About this task => Your task is to copy the lines of the data below from the line holding "In the starting" through the line holding "## The third helix at target Tyr19", inclusive, exactly and with nothing added.

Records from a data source
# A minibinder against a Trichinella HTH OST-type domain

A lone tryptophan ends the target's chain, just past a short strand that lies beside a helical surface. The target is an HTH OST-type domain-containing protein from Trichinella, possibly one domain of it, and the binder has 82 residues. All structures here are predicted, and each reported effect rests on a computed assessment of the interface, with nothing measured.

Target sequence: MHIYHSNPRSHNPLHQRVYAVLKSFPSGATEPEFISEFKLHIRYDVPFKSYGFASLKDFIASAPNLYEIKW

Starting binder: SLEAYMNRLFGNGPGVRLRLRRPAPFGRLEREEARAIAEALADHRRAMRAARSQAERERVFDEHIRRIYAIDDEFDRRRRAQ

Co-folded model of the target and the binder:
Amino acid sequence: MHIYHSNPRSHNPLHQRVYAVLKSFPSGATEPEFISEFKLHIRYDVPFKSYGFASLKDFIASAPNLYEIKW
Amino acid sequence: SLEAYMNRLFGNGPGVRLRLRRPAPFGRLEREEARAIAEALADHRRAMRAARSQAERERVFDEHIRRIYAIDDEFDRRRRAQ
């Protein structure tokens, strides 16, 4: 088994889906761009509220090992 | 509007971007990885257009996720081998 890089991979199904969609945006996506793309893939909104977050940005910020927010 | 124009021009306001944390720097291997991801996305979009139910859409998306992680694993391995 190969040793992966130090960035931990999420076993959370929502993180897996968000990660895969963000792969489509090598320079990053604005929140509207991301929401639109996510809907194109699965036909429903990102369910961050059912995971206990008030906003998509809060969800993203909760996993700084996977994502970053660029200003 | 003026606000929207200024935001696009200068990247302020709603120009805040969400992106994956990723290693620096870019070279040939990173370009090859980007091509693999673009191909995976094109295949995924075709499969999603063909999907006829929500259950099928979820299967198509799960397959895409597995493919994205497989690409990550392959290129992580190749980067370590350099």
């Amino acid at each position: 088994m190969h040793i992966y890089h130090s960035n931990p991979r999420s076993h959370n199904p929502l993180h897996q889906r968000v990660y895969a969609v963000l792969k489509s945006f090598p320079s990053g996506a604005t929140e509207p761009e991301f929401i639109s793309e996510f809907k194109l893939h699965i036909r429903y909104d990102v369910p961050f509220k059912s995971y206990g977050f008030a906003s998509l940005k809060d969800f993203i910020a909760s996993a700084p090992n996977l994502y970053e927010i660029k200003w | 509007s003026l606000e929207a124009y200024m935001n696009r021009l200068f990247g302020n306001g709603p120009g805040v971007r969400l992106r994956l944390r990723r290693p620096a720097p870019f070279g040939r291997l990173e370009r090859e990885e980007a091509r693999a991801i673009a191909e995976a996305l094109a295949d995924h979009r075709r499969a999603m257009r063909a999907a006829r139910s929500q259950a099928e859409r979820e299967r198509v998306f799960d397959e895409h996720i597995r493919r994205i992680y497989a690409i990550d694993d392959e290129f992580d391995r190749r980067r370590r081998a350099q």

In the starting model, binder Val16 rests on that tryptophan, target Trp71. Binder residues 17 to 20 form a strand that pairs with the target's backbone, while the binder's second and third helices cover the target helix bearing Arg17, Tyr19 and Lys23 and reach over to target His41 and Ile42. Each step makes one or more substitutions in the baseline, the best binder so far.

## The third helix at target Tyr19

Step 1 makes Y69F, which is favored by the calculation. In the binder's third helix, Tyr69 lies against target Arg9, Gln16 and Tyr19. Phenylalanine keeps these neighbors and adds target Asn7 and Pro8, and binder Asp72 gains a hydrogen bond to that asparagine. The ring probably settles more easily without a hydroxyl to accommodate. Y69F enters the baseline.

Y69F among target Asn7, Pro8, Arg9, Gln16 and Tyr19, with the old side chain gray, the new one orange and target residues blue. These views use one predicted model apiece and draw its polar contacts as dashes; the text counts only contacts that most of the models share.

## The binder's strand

Reply to the exercise =>
In the starting model, binder Val16 rests on that tryptophan, target Trp71. Binder residues 17 to 20 form a strand that pairs with the target's backbone, while the binder's second and third helices cover the target helix bearing Arg17, Tyr19 and Lys23 and reach over to target His41 and Ile42. Each step makes one or more substitutions in the baseline, the best binder so far.

## The third helix at target Tyr19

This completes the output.